Холмов считал, что лучше не говорить с Ольгой теперь, когда она стояла рядом и плакала. Начнет корить, упрекать, и, чего доброго, тут, на новом месте, и в первый же день они поругаются. И он не стал ни говорить с плакавшей женой, ни успокаивать ее. Склонился, обнял руками голову, чувствуя, как тупая, непрерывная боль от затылка переходила к ушам, так что ушные раковины нельзя было тронуть. Ему казалось, что вот так, согнувшись в шезлонге, он успокоит боль и успокоится сам. Но он слышал всхлипывания жены, ее частые вздохи, шумное сморкание в платок, и оттого, что он это слышал, боль в затылке не только не уменьшалась, а усиливалась. «Уснуть бы, уснуть бы, — думал он, сжимая руками голову. — И проснуться где-то далеко-далеко, на незнакомом берегу, в хижине, и чтобы на десятки верст вокруг ни души. Одно только море да я…»
Глава 7
Вот и сбылось то, чего Холмов ждал и чего боялся: ночь, и он один в чужом доме. В комнатах было душно. Его кровать Чижов поставил на веранде. Сюда залетал ветерок не то с гор, не то с моря. Отсюда был виден город в редких огнях. Луна гуляла в чистом небе, и на море лежала широченная, вся в искрах лунная дорога. Уснуть же Холмову на новом месте не давала радиола, игравшая в доме Мошкарева. Нельзя было понять, почему сосед заводил одну и ту же пластинку — поставит, отыграет и снова ставит. Это была развеселая песенка с припевом о том, как «Ивановна за рулем сидит», и звонкий голос певицы заглушал все окрест.

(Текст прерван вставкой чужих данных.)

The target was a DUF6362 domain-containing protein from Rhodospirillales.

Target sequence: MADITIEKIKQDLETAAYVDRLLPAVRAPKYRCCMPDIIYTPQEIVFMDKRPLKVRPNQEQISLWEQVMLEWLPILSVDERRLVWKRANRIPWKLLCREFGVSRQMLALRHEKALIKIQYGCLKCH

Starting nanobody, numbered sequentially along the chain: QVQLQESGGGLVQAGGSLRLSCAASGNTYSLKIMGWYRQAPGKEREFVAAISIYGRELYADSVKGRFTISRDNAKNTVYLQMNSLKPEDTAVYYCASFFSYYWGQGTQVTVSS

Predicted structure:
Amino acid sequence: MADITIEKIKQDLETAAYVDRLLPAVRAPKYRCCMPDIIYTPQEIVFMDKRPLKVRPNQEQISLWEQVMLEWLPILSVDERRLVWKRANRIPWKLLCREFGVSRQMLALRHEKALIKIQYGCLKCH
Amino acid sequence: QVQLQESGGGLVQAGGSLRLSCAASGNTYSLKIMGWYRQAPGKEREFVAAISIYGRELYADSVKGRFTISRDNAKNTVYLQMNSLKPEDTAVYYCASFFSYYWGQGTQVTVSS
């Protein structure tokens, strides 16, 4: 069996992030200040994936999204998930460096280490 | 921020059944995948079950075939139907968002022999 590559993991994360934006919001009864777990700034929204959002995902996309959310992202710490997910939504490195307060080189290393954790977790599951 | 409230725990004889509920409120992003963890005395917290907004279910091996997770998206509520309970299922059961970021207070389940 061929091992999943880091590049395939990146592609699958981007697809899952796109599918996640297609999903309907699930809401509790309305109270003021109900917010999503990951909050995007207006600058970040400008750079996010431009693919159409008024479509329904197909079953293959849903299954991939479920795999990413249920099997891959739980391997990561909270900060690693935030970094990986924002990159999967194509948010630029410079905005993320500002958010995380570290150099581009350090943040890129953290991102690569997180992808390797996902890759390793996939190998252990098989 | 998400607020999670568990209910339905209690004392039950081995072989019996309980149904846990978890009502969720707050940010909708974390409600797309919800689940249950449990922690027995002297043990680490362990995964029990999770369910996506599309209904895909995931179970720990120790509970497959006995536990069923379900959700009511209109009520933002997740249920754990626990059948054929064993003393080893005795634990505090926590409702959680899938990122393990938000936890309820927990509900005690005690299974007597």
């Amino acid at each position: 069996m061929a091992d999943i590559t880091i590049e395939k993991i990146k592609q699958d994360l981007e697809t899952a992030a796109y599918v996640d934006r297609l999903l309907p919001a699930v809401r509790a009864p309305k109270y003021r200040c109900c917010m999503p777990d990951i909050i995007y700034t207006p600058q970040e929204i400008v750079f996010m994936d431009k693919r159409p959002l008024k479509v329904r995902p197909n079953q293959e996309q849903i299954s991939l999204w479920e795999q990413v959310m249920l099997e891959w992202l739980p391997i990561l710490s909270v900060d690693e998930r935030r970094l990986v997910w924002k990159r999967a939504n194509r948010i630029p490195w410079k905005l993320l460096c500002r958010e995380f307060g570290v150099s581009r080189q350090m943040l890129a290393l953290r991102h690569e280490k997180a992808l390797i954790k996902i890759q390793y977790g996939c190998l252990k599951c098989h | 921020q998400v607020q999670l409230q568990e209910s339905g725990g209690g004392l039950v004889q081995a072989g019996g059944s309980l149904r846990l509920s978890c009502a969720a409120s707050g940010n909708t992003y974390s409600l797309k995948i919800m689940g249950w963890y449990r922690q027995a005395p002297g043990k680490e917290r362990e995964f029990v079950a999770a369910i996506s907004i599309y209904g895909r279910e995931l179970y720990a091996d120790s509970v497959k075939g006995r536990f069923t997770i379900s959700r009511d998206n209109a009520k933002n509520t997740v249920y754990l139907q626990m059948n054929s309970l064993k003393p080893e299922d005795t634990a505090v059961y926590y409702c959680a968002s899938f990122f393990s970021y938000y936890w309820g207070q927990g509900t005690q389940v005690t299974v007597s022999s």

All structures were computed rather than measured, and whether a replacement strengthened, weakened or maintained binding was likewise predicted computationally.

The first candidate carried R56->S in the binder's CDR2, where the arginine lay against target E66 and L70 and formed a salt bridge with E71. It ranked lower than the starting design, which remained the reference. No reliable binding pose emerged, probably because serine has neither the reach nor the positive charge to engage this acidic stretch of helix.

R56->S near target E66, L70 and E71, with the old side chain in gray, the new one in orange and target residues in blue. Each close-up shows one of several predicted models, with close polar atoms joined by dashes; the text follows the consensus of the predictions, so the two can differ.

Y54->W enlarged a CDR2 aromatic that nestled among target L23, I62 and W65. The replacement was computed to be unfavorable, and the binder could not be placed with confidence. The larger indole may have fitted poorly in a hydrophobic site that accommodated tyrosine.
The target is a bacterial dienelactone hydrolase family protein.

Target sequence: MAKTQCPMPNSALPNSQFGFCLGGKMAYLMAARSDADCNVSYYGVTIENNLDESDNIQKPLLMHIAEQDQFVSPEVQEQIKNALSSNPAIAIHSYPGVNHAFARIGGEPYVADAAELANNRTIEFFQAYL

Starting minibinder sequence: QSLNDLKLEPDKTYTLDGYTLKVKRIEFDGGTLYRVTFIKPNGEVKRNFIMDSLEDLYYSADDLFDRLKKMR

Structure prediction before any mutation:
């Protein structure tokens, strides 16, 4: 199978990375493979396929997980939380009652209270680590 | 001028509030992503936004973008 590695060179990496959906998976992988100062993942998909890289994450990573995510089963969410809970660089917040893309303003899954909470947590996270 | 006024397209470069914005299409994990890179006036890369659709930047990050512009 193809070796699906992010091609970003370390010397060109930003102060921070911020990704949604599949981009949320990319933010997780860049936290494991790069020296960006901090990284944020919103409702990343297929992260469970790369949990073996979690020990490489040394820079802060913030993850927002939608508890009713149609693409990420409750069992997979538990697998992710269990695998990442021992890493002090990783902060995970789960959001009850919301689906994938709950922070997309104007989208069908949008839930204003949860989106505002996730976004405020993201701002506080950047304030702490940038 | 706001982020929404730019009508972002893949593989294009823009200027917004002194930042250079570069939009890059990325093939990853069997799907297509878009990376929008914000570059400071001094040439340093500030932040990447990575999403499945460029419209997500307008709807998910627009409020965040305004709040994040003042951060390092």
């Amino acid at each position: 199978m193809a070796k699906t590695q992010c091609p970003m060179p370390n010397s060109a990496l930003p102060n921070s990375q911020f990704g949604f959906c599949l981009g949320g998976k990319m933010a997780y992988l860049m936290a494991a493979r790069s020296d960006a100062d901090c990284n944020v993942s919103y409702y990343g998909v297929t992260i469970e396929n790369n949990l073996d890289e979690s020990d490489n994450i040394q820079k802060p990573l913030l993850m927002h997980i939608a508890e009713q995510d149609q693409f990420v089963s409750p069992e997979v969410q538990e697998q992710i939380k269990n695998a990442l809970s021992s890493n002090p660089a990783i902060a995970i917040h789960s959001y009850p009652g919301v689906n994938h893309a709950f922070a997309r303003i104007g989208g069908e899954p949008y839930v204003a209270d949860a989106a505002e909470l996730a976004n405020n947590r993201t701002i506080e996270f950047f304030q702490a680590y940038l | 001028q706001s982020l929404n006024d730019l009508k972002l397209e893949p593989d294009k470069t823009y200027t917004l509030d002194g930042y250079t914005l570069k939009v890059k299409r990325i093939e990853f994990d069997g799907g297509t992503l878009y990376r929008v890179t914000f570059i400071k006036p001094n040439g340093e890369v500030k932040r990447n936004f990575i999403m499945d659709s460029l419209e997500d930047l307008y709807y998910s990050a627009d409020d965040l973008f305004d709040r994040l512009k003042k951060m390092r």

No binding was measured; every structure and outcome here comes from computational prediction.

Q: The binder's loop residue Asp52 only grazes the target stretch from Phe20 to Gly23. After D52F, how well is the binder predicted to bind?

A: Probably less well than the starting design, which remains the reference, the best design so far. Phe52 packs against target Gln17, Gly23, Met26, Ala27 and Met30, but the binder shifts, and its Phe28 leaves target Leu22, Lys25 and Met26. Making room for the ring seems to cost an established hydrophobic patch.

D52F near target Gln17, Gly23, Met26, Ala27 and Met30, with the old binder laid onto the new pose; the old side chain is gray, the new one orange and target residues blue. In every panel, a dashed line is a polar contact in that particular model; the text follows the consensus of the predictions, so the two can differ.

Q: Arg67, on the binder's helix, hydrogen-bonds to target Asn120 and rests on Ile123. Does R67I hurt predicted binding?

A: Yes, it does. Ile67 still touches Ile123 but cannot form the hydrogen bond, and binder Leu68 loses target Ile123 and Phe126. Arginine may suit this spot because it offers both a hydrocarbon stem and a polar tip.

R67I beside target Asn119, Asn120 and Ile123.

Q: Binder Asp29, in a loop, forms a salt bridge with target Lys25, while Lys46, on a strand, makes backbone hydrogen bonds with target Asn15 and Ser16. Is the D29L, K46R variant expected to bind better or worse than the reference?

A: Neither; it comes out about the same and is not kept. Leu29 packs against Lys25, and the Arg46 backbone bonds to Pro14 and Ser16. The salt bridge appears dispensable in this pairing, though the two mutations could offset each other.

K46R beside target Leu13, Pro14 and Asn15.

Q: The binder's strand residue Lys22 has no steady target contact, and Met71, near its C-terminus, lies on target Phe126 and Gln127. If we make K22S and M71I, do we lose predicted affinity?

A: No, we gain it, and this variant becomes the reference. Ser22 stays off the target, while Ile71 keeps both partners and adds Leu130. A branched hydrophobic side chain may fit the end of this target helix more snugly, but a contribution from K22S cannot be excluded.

Холмов смотрел на лунную дорогу и невольно, сам того не желая, мысленно повторял: «А Ивановна за рулем сидит». К полуночи радиола смолкла, в наступившей тишине кузнечики затянули свою унылую мелодию, а бодрая песенка о том, что какая-то Ивановна за рулем сидит, так въелась в сознание, что еще долго не покидала Холмова. О чем бы он ни думал, а в голове: «А Ивановна за рулем сидит…»
Он стал думать о сыне. Ему казалось, что Антон не был рад приезду родителей. Поэтому и уехал домой еще засветло, сославшись на то, что жена его нездорова и что обещал ей сразу же, как только вернется, приехать домой. Они же поспешный отъезд сына поняли так: не захотелось ему на ночь оставаться с родителями, вот и уехал. Прощаясь, Антон просил приехать к нему в гости. Ольга обняла сына и расплакалась. Холмов, стараясь быть спокойным и даже веселым, сказал:
— И без приглашения непременно приедем. Надо же нам внучат повидать… Ну чего ты, мать? Уезжает-то Антон недалеко, жить-то теперь будем, считай, рядом. — Обнял сына, наклонил к себе его чубатую голову. — За жилье, за кровати и все прочее, Антон, спасибо. Только не знаю, как мы тут приживемся.
— Еще как хорошо будете жить! — сказал Антон. — Климат здесь, вы же знаете, прекрасный…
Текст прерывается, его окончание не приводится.